The Quran of Historians
- Editor: Mohammad Ali Amir-Moezzi and Guillaume Dye
- Original title: French: Le Coran des historiens
- Language: French
- Subject: Quran
- Genre: summa
- Published: 2019
- Publisher: éditions du Cerf

= The Quran of Historians =

2019 history book

The Quran of Historians (Le Coran des historiens) is a work of research and historical synthesis on Islam, specifically focusing on the Quran. It was published in three volumes in 2019 by éditions du Cerf after five years of work. The book was described as a "summa" of current knowledge on the history of Islam by several researchers. It is the first commentary on the entire Quran published in the field of Quranic studies in French.

The writing was entrusted to researchers but was directed by Mohammad Ali Amir-Moezzi and Guillaume Dye. The book includes contributions from twenty-eight researchers.

== Authors ==
In addition to Mohammad Ali Amir-Moezzi and Guillaume Dye, the work has contributions from twenty-six other researchers, including Muriel Debié, Mehdi Azaiez, Samra Azarnouche, and François Déroche.

== Work ==

According to the authors, the project aims to "deal with the 'Quran as a text' based exclusively on historical and philological research that lies outside the realm of belief."

The work is presented as a review and synthesis of various hypotheses and historical discoveries related to the birth of Islam, the birth of the Quran, its development, its contextual and textual history, the major issues surrounding this text, its writing, propagation, and its canonization into a unique text.

=== Structure ===
Its encyclopedic and comprehensive nature leads some scholars to describe it as a "summa."

The first volume, consisting of 1016 pages in French, addresses historical and methodological questions. The second volume provides a translation and running commentary on the Quranic text, while the third is dedicated to the bibliography and sources used. The total length of all three volumes exceeds 3500 pages.

=== Translations ===
An Arabic translation is currently underway.

== Reception ==

=== Scholarly reception ===
Shortly after its publication, the work was regarded by various researchers as a "landmark" or as an important contribution to Islamic research. Gavin McDowell of Laval University described the book as follows:Le Coran des historiens is a monumental work of Proustian dimensions. Billed as a "a summary (or perhaps: summa) without precedent in history" and also "an unedited adventure of the spirit," whatever that might mean, this dense work does have a legitimate claim to be the first of its kind.According to Muhammad Bā'azam, it is the only work of such magnitude that exists. The University Platform for Research on Islam (PLURIEL) promoted the book and provided an opportunity to organize research seminars and introductory seminars at Aix-Marseille University. UNESCO and the University of Kufa also organized a conference on the book, as did the French Institute of Islamic Cultures.

=== Islamic reception ===
The Iranian Ahl al-Bayt International University, recommended reading the book and organized a research seminar focused on it in 2022. The Quran of Historians was cited in the latest work of Muhammad Shahrur. Hisham Abdel Gawad considered this publication as "another step towards popularizing the historical-critical approach among the general public, including the Muslim audience."

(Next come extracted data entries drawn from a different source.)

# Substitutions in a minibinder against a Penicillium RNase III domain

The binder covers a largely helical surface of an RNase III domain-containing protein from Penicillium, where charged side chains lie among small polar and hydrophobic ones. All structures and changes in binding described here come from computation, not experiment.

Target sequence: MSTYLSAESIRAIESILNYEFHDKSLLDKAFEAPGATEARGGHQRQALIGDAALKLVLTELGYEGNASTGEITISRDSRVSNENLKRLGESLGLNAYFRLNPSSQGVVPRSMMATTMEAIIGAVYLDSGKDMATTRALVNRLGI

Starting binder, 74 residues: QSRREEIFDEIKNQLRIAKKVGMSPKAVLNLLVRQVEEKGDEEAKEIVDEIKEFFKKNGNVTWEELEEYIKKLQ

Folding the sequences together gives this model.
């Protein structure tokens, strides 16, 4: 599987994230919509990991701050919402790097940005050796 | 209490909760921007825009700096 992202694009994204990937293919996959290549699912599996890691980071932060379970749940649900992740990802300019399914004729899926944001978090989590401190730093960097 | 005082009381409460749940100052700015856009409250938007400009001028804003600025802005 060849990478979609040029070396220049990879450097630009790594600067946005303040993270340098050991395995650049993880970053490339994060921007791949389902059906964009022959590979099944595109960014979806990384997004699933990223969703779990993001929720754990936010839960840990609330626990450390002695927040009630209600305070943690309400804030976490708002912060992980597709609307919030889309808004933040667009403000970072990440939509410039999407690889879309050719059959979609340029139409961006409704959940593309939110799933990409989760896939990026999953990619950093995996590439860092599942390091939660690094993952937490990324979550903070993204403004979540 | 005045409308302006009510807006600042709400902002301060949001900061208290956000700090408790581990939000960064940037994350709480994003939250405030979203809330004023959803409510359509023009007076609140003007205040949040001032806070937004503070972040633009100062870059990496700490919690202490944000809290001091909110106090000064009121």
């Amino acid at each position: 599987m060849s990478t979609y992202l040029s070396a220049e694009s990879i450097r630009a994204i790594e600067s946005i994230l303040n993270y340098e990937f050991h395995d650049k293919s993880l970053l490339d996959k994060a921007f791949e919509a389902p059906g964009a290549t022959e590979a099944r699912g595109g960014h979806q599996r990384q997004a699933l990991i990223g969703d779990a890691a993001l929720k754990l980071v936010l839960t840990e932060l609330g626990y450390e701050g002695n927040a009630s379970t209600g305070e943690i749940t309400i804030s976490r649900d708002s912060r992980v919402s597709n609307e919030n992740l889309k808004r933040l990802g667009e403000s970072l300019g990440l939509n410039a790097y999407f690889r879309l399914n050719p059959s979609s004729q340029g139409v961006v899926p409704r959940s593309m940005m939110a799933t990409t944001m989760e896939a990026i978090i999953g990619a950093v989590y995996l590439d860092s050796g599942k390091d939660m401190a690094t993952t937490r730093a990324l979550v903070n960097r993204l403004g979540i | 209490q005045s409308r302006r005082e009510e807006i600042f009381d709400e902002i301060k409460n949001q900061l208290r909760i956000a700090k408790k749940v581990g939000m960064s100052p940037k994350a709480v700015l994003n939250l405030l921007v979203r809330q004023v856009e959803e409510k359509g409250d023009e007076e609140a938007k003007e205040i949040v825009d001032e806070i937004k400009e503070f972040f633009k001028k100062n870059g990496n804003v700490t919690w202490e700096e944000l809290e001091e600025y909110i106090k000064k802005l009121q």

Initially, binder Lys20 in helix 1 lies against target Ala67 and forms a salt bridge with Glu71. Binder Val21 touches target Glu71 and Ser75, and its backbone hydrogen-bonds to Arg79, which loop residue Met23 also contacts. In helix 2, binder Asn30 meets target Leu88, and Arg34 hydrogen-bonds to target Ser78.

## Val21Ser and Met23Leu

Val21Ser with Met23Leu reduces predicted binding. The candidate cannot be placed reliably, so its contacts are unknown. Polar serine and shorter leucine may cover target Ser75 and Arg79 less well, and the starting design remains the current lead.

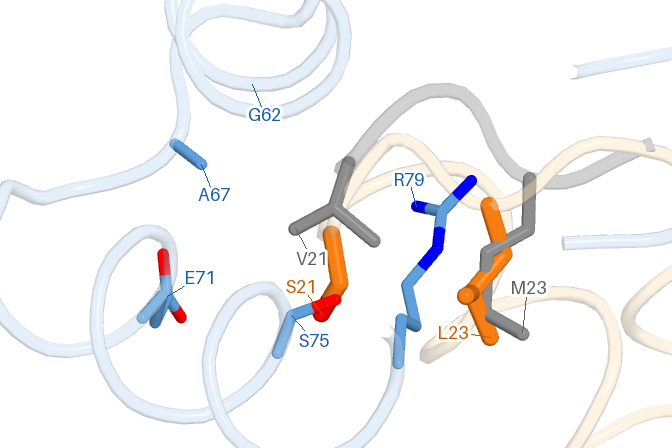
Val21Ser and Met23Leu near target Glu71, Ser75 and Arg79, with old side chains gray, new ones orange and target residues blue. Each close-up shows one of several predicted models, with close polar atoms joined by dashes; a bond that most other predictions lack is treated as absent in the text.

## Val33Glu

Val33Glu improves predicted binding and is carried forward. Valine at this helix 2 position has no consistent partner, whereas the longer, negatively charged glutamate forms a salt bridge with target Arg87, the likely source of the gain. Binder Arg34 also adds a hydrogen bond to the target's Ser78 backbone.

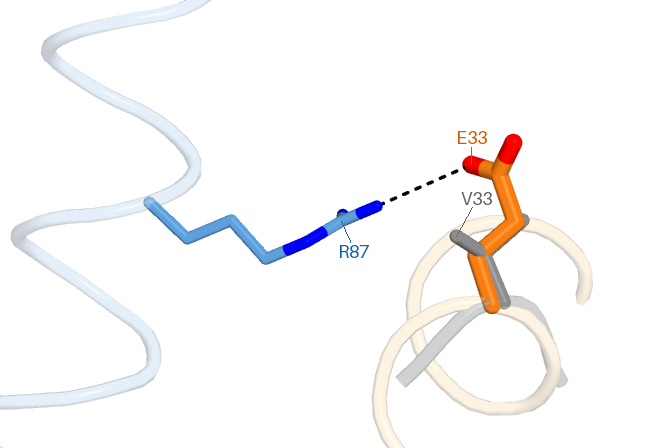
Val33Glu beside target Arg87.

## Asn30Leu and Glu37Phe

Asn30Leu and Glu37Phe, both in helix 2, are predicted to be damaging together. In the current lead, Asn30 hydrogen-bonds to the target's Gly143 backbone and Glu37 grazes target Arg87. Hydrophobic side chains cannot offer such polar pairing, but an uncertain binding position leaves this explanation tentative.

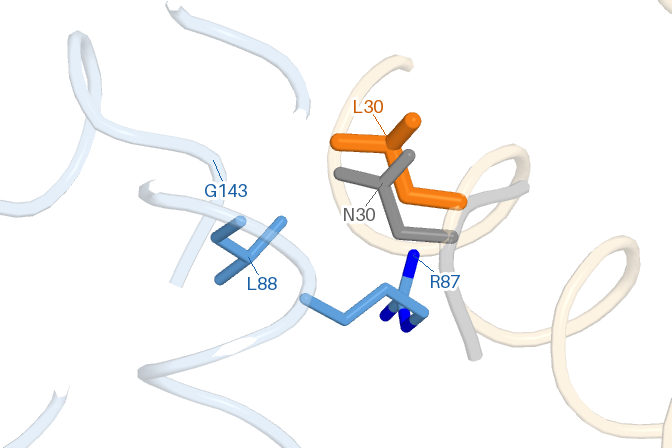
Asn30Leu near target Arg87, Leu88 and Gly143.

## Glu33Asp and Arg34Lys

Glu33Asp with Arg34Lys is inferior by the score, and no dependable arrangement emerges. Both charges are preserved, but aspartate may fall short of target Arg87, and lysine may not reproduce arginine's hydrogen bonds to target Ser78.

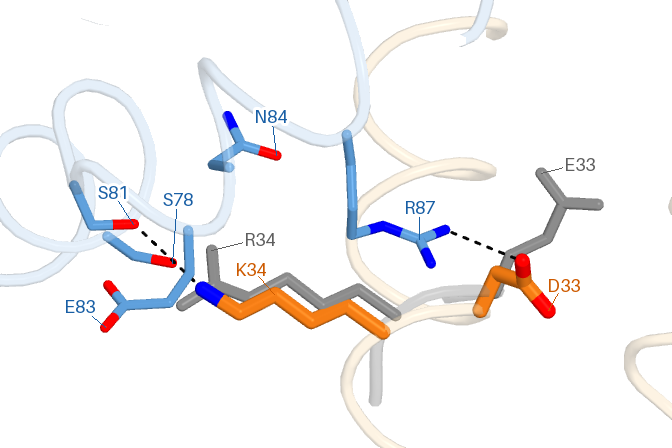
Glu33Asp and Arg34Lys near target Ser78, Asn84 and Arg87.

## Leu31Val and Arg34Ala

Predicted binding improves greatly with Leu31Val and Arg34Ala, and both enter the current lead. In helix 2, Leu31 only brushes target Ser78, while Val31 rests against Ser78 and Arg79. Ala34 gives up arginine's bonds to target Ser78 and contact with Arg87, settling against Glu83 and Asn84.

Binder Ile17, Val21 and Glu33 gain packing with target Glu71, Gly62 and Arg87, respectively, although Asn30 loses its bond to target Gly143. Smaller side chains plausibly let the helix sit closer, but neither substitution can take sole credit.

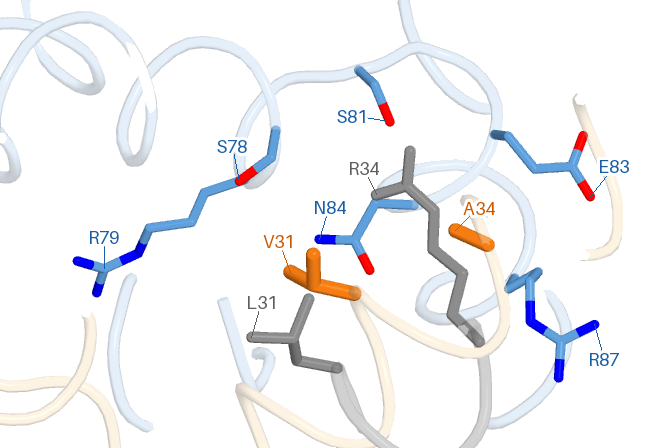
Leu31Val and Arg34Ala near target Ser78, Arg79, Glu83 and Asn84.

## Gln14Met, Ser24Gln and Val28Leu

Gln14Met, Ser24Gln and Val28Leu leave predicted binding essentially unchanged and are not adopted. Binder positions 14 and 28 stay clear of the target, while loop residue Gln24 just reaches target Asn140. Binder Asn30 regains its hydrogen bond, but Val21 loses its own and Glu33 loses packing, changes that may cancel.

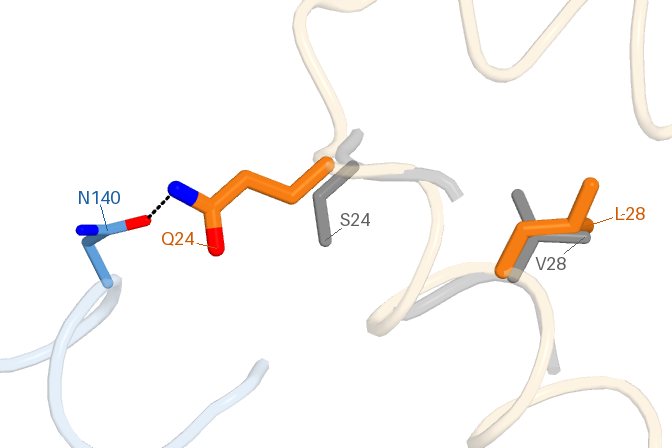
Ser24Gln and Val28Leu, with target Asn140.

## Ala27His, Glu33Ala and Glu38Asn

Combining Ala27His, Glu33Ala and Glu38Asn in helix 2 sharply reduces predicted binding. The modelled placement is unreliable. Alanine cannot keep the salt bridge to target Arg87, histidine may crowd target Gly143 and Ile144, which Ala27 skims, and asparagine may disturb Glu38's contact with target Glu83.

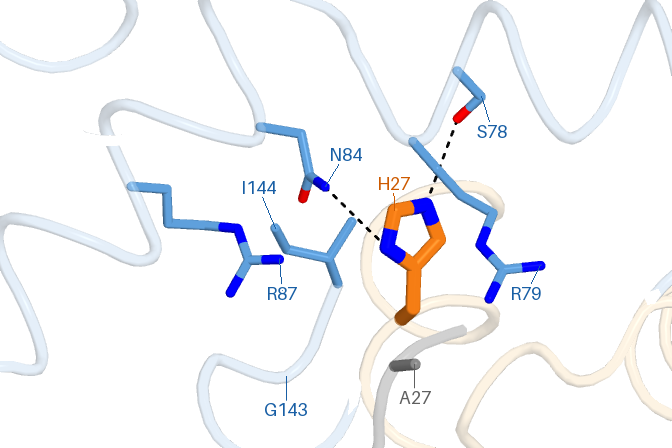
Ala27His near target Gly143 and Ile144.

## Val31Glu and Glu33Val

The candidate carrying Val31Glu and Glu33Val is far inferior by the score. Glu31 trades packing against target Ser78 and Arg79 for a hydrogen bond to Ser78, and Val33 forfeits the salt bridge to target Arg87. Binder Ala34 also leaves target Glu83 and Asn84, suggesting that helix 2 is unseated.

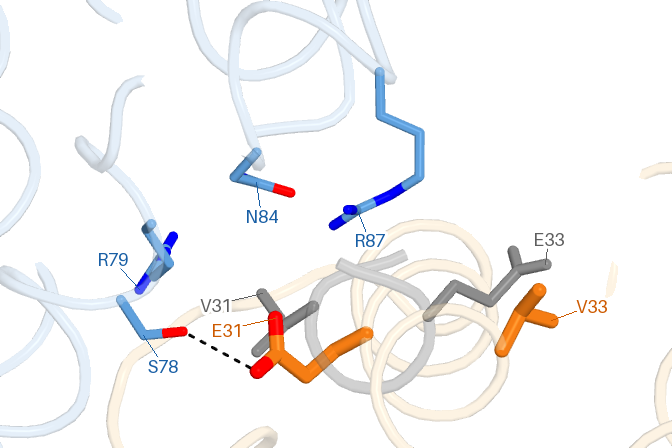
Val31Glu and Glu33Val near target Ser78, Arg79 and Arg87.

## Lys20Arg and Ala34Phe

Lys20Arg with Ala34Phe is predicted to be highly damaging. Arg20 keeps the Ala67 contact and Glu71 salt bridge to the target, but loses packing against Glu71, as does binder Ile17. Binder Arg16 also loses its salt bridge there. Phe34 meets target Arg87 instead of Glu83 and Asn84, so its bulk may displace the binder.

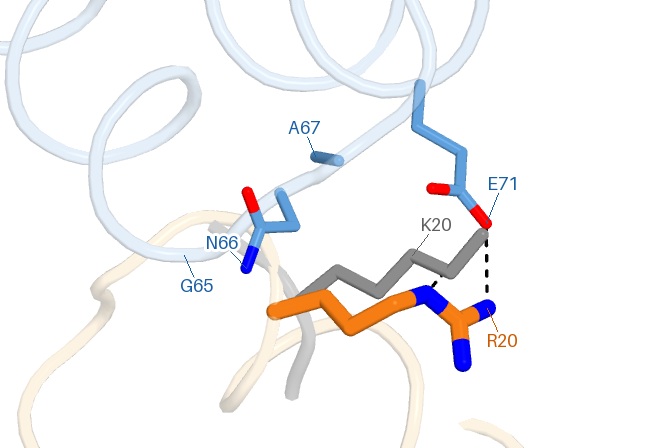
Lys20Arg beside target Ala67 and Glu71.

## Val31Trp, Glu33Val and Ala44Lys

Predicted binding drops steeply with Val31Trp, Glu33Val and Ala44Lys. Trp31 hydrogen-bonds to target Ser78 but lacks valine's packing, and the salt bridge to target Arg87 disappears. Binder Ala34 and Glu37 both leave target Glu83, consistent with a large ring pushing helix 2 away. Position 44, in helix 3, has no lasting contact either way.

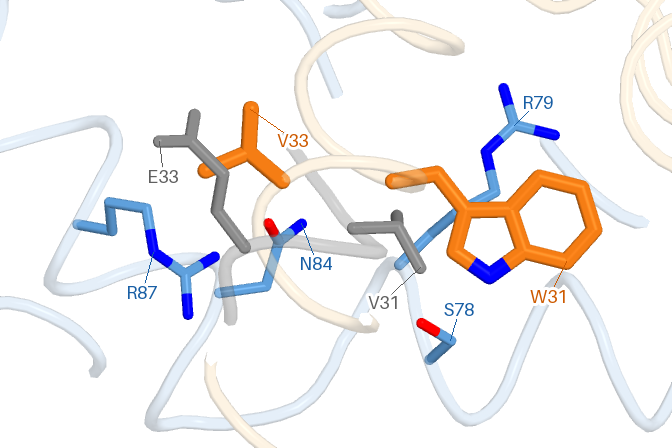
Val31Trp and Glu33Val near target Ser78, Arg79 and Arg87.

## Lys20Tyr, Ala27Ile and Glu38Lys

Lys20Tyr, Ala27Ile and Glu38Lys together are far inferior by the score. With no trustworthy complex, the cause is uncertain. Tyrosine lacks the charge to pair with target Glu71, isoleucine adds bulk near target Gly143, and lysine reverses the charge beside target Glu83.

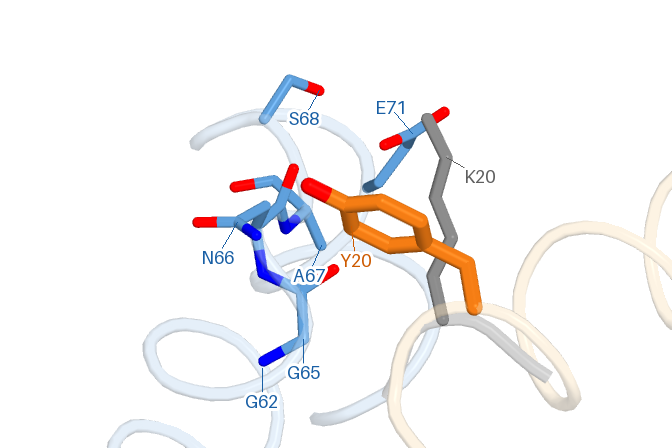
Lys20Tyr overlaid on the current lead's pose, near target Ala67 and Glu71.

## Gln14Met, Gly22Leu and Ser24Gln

The Arabic-speaking website Ahewar highlighted its publication and provided positive commentary. According to Syrian philosopher Hashim Saleh, it is the "most important book of the 21st century." However, an Iranian Shiite preacher criticized the work, accusing it of being part of a Western conspiracy to destroy Islam. In contrast, a Moroccan writer accused the book of being a Shia propaganda directed against Sunni Islam.

=== Media coverage ===
Radio France featured the book in a program with Mohammad Ali Amir-Moezzi and in a series of episodes dedicated to the subject. Another program on France Culture invited him along with Muriel Debié and Guillaume Dye.

Le Monde devoted a laudatory article to the book. While Le Figaro, a conservative French newspaper, and Libération, a socialist French newspaper, had written articles about the publication of The Quran of Historians, Riposte Laïque!, a far-right French website, accused the book of being an "apology for Islam."

=== Sales and awards ===
The book was a commercial success in France, selling 12,000 copies in its first six months. It received the Grand Prize from the Institut du Monde Arabe in 2020.

=== Others ===
The Roshan Cultural Heritage Institute congratulated Mohammad Ali Amir-Moezzi for the publication of this book.